I can tell you the exact moment I stopped reading The Bourne Sanction by Eric Van Lustbader. It was when I read this passage.

“It’s amazing,” Moira said.
Bourne looked up from the file he’d snatched from Veronica Hart. “What’s amazing?”
“You sitting here with me in this opulent corporate jet.” … (description of what she’s wearing … “Weren’t you supposed to be on your way to Moscow tonight?

I closed the book. I checked to make sure the power bill I’d been using as a bookmark was removed. Then I walked the book across the room and put it in the garbage can.

Where it belonged. Because DAMN.

Robert Ludlum’s been dead for 17 and his memory deserves better than this. I’ve read the first two of his Bourne books and enjoyed them. They were pretty good. Having been written in the 1960s, they’re nothing like the movies. Nothing. Really no similarity at all. But they were competently written and pretty good page turners. I enjoyed the movies even more.

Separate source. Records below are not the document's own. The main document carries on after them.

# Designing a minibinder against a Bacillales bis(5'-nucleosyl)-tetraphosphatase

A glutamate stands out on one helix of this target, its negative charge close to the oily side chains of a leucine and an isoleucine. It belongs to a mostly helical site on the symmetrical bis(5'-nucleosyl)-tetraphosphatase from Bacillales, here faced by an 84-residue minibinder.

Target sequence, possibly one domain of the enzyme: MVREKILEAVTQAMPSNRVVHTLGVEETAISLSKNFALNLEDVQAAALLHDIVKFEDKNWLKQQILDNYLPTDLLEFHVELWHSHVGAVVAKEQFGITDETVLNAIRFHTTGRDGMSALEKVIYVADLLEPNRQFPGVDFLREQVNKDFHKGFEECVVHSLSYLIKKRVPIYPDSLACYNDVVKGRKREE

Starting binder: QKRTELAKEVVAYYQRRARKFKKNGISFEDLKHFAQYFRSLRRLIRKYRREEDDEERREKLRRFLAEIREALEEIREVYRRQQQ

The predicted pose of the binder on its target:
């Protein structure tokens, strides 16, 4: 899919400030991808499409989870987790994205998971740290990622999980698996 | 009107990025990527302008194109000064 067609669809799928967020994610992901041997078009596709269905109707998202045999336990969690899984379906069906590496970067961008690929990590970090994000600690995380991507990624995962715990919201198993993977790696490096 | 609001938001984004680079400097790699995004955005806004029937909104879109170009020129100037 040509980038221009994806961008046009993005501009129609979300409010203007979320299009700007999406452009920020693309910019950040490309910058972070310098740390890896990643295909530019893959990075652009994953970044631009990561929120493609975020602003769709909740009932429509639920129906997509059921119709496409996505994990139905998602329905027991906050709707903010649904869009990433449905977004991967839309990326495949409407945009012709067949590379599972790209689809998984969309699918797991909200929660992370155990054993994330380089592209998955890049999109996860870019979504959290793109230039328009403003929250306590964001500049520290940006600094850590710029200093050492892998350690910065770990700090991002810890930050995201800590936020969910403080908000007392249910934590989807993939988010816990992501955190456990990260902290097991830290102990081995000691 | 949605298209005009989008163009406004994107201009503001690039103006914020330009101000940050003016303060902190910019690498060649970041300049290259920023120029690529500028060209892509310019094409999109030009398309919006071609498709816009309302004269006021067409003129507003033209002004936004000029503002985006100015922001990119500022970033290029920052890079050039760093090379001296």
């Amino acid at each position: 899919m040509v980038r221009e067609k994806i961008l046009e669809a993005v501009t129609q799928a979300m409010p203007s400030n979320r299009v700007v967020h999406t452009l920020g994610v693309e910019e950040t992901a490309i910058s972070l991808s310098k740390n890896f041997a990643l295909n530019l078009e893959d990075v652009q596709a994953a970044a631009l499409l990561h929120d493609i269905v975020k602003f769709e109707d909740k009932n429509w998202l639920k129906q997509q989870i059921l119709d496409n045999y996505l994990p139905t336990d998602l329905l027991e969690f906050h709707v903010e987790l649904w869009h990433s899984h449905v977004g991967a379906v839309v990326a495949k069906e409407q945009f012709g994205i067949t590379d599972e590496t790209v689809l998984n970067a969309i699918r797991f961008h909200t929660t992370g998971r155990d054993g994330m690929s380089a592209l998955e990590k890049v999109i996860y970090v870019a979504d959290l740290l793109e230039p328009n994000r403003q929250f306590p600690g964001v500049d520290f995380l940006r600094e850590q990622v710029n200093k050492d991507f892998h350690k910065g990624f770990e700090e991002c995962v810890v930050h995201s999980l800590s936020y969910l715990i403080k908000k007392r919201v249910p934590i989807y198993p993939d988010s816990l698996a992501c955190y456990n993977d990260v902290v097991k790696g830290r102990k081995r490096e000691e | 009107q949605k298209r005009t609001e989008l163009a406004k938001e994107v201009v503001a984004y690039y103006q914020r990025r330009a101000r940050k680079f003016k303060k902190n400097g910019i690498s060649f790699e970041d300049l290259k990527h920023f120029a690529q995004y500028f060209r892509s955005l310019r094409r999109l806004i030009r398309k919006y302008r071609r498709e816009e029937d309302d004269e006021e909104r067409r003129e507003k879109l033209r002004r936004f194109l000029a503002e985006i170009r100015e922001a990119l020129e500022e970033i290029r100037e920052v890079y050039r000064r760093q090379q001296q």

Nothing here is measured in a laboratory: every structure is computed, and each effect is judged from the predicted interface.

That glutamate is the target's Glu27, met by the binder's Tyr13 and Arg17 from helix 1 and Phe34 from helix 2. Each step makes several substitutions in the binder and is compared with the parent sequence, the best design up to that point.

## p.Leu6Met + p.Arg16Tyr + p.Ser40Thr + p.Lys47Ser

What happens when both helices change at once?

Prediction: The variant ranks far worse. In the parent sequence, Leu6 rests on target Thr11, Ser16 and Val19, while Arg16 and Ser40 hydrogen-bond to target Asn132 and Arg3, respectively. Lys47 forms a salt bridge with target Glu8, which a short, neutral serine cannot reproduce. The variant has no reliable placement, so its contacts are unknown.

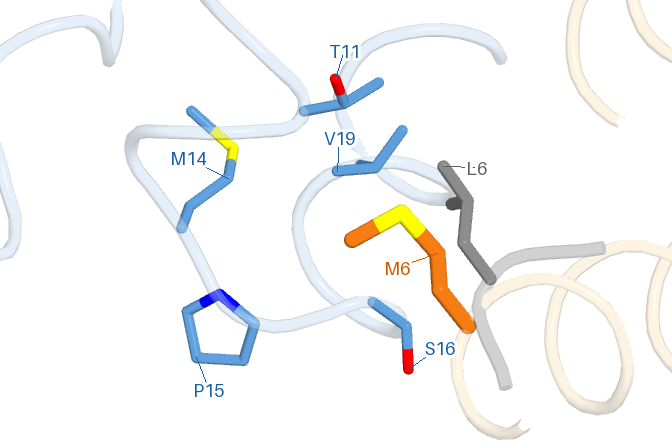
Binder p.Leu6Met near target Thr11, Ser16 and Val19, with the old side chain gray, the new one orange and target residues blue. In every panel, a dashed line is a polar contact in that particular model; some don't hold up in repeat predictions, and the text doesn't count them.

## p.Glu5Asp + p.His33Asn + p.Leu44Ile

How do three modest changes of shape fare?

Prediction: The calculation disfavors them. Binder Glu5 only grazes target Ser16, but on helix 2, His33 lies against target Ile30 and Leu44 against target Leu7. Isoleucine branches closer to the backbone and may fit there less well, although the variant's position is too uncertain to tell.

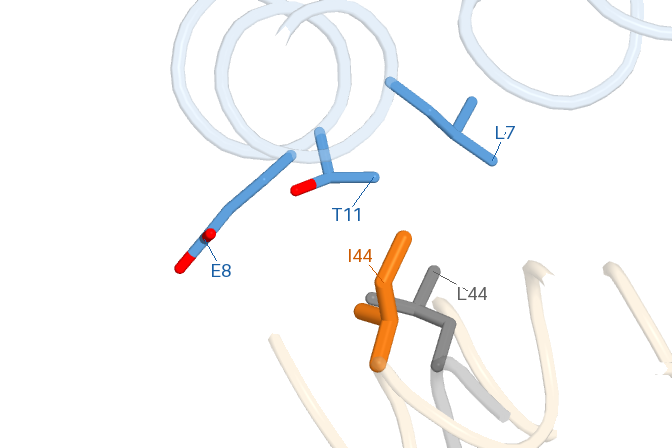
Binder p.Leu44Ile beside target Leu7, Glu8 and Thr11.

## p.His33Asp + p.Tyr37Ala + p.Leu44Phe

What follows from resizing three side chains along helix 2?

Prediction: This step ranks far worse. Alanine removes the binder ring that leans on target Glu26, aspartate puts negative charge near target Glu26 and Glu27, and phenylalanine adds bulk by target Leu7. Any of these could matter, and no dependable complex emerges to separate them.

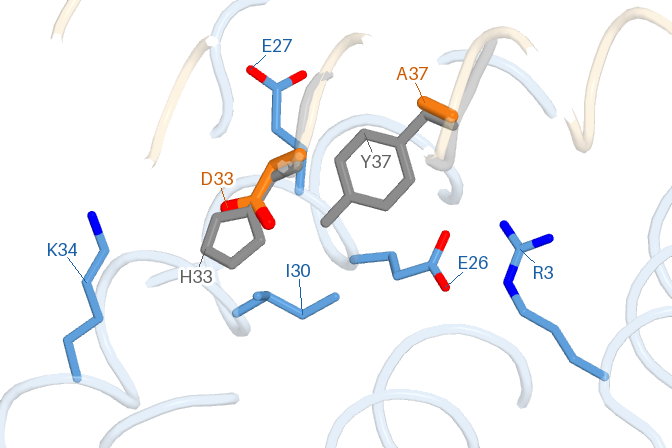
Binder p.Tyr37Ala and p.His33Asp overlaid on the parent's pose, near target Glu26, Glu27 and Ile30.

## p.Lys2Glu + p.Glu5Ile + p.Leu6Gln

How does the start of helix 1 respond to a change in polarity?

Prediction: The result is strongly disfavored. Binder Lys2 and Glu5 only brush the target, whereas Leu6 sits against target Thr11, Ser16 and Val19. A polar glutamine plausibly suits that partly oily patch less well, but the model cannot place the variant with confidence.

Ludlum wrote three Bourne novels and a bunch of others stuff, and died in 2001. His literary estate has hired this guy to write more Bourne novels (Sanction was written in 2008.) He’s written 11 of them, because there’s money to be made and who cares about the reputation of a dead author. The books sell and might get made into movies. More money for everyone.

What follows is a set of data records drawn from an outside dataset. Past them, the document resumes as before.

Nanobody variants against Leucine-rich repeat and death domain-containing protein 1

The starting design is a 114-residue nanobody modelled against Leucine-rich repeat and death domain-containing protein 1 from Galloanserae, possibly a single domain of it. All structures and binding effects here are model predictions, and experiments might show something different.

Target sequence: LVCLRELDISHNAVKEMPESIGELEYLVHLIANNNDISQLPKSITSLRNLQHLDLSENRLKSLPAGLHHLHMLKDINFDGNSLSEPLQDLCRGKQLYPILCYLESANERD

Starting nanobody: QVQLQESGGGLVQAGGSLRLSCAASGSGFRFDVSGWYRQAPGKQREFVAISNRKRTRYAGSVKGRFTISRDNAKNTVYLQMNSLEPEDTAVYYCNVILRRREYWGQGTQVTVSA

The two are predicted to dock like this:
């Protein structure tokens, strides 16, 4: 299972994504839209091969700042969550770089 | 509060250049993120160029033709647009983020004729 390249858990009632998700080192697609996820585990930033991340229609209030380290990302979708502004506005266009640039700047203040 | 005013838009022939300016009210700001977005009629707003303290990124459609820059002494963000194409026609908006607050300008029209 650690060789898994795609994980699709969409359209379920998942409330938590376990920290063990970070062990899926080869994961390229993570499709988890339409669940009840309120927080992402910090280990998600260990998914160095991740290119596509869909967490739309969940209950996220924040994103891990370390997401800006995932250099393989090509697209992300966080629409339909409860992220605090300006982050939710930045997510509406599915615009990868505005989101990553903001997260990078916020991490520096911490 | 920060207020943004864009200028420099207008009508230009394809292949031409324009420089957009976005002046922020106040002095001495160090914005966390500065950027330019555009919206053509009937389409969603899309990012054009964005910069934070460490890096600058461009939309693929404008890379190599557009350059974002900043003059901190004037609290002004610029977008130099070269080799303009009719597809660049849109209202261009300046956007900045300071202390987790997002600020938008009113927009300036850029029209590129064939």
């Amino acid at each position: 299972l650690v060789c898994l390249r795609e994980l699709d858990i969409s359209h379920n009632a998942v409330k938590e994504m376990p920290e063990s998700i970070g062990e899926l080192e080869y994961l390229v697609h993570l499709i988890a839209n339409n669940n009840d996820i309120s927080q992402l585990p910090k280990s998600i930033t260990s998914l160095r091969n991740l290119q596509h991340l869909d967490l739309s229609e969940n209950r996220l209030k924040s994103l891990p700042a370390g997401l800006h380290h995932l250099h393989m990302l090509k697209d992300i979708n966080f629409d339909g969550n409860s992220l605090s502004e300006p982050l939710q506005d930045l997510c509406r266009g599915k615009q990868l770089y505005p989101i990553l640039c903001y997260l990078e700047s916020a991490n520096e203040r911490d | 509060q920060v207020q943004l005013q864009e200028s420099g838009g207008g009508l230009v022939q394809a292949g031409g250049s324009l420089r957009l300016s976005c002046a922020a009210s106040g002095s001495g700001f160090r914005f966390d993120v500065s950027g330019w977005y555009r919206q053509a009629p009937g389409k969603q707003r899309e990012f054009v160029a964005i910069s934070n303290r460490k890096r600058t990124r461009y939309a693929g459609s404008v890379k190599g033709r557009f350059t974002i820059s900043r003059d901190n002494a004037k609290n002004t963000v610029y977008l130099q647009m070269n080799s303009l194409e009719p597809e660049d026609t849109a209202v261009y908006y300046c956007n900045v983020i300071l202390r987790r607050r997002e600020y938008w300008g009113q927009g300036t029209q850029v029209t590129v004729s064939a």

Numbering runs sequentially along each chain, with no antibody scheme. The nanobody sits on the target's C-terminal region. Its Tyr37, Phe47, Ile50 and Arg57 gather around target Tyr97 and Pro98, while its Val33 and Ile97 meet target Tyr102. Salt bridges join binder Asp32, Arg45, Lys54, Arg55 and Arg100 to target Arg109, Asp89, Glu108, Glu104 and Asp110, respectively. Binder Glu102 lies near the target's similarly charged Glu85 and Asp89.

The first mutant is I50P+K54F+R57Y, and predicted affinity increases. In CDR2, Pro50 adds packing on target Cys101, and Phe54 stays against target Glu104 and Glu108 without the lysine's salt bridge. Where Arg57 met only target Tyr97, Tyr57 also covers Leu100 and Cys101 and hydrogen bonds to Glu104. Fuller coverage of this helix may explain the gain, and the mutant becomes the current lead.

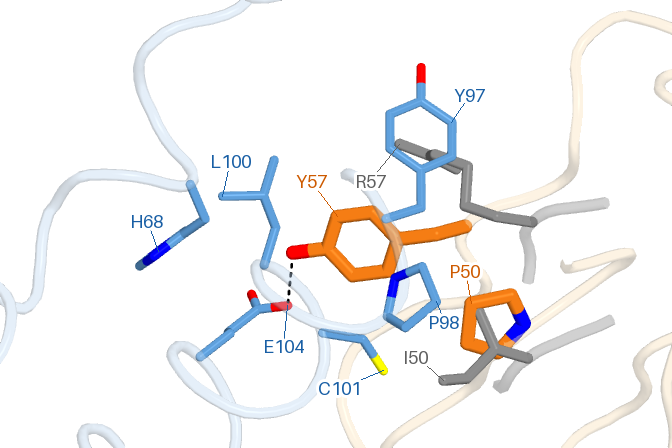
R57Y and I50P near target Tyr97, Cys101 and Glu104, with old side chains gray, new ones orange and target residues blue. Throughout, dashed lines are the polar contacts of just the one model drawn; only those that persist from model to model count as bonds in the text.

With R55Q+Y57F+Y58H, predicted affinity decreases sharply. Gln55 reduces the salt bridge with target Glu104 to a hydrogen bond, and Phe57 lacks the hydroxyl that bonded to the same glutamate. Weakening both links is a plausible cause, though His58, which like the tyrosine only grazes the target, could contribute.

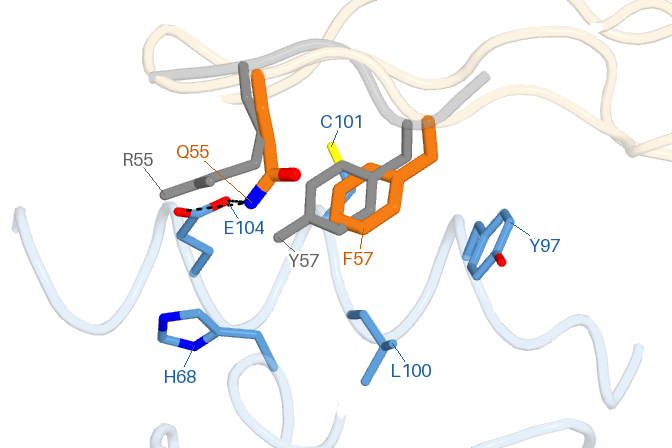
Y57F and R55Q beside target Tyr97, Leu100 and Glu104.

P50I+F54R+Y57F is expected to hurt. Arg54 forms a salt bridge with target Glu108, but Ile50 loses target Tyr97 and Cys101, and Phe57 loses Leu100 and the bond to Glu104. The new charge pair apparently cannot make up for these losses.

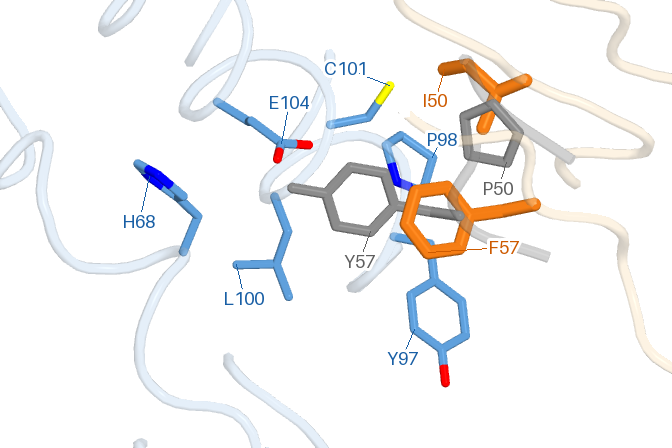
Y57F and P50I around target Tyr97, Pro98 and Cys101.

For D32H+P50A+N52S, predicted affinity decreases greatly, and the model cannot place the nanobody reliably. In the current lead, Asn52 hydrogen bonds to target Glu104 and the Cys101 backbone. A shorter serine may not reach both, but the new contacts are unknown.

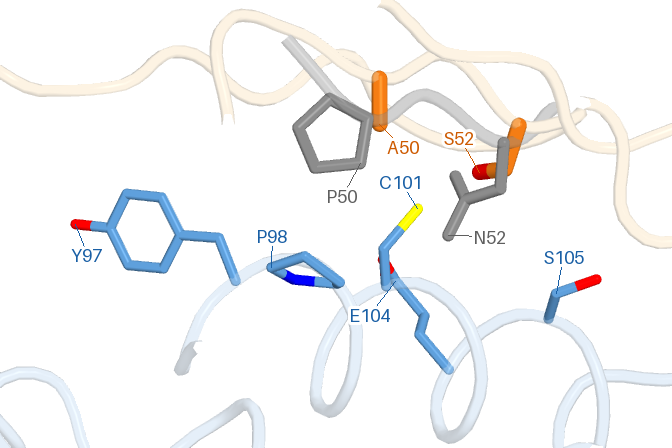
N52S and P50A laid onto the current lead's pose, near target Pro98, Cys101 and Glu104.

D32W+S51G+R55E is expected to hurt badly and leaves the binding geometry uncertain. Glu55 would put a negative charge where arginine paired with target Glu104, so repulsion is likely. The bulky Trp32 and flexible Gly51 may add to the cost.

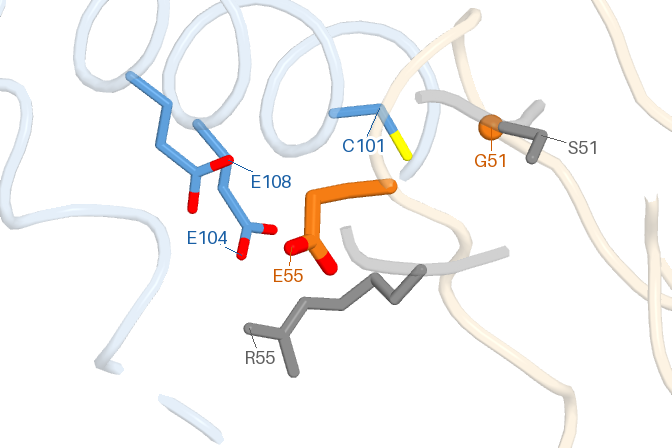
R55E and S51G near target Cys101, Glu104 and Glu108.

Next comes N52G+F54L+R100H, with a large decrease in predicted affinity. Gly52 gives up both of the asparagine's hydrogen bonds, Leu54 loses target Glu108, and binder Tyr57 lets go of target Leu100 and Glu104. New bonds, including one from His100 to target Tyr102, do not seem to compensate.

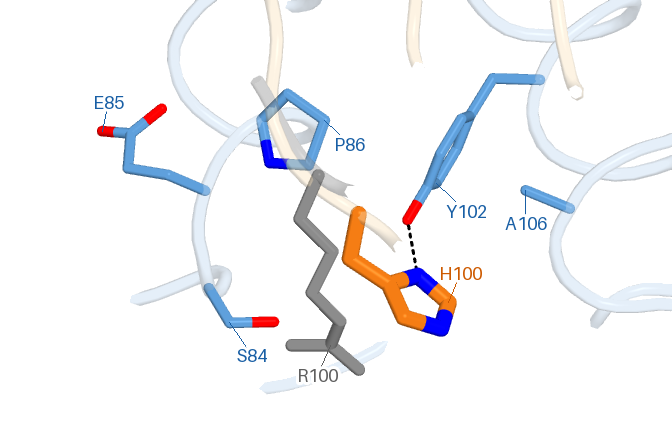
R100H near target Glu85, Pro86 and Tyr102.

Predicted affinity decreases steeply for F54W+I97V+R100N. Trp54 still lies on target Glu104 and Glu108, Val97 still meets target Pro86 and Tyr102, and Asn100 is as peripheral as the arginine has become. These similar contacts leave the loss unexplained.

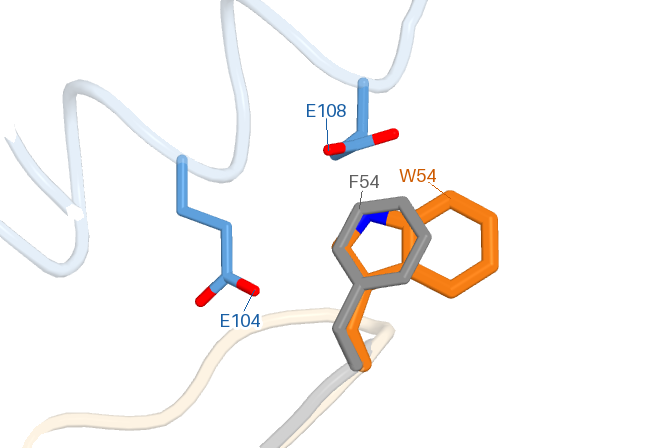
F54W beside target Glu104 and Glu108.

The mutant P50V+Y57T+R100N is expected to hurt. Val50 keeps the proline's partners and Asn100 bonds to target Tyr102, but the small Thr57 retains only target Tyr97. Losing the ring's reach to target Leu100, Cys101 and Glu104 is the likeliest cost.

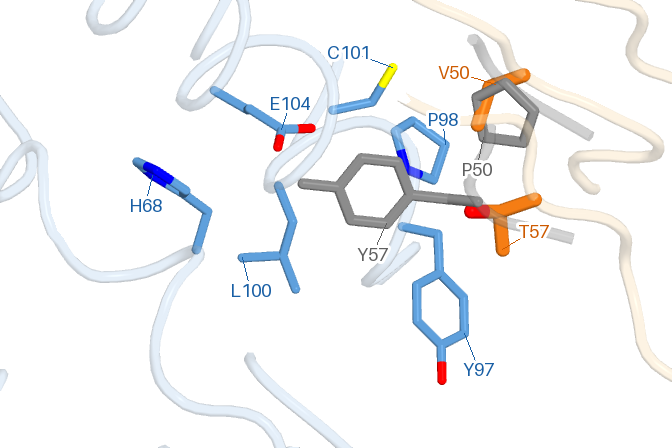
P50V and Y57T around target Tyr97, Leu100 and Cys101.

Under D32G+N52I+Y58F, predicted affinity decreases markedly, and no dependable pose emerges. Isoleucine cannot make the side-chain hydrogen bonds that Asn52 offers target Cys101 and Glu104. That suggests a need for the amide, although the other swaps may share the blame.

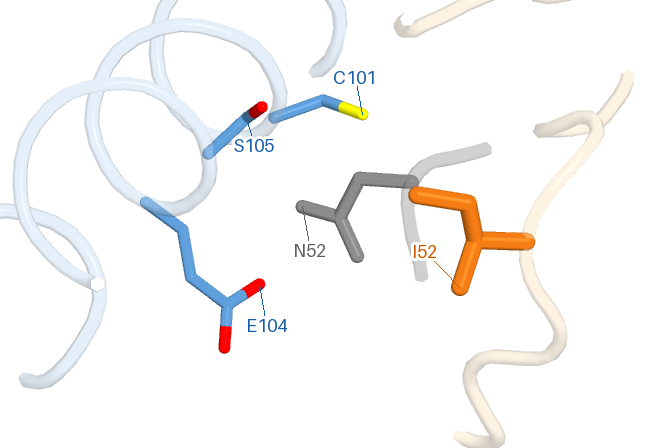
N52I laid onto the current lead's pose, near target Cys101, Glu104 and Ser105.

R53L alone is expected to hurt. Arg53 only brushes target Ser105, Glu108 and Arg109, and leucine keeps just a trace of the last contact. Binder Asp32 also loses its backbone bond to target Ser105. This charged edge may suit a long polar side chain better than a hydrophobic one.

Eric van Lustbader is a hack. I know he’s written more than 40 books, he’s terribly successful and I’m a schlub with one title to my name and plans for more. But this was crap, and it was crap enough to ensure I won’t bother reading another of his yarns. The story was cliched and the writing is just horrid. Terrible. That quote above is the worst I came across in the first 225 pages, but it’s not atypical. It’s standard low-context dialogue that’s supposed to convey setting or back story without going to the trouble of writing it well. Instead, he has people say things no one would ever say to advance the story. I would be embarrassed to have written the “dialogue” above. If the jet is opulent, SHOW the opulence. Don’t have one of your characters actually call it an “opulent corporate jet.” That’s a sentence no one ever said. Ever.

In fact, now that I think of it, I’ve read the word opulent hundreds of times over my life but I don’t believe I’ve ever heard anyone SAY it. It’s impossible to believe a character who says something like that.

I can’t tell if it’s the author’s laziness, or if he really thinks that’s good writing. But it’s not. Oh, gods, it’s not.

Meanwhile, I’m chugging along finishing my new book which I hope to have done by mid-October. Then we’ll see if I’m any better.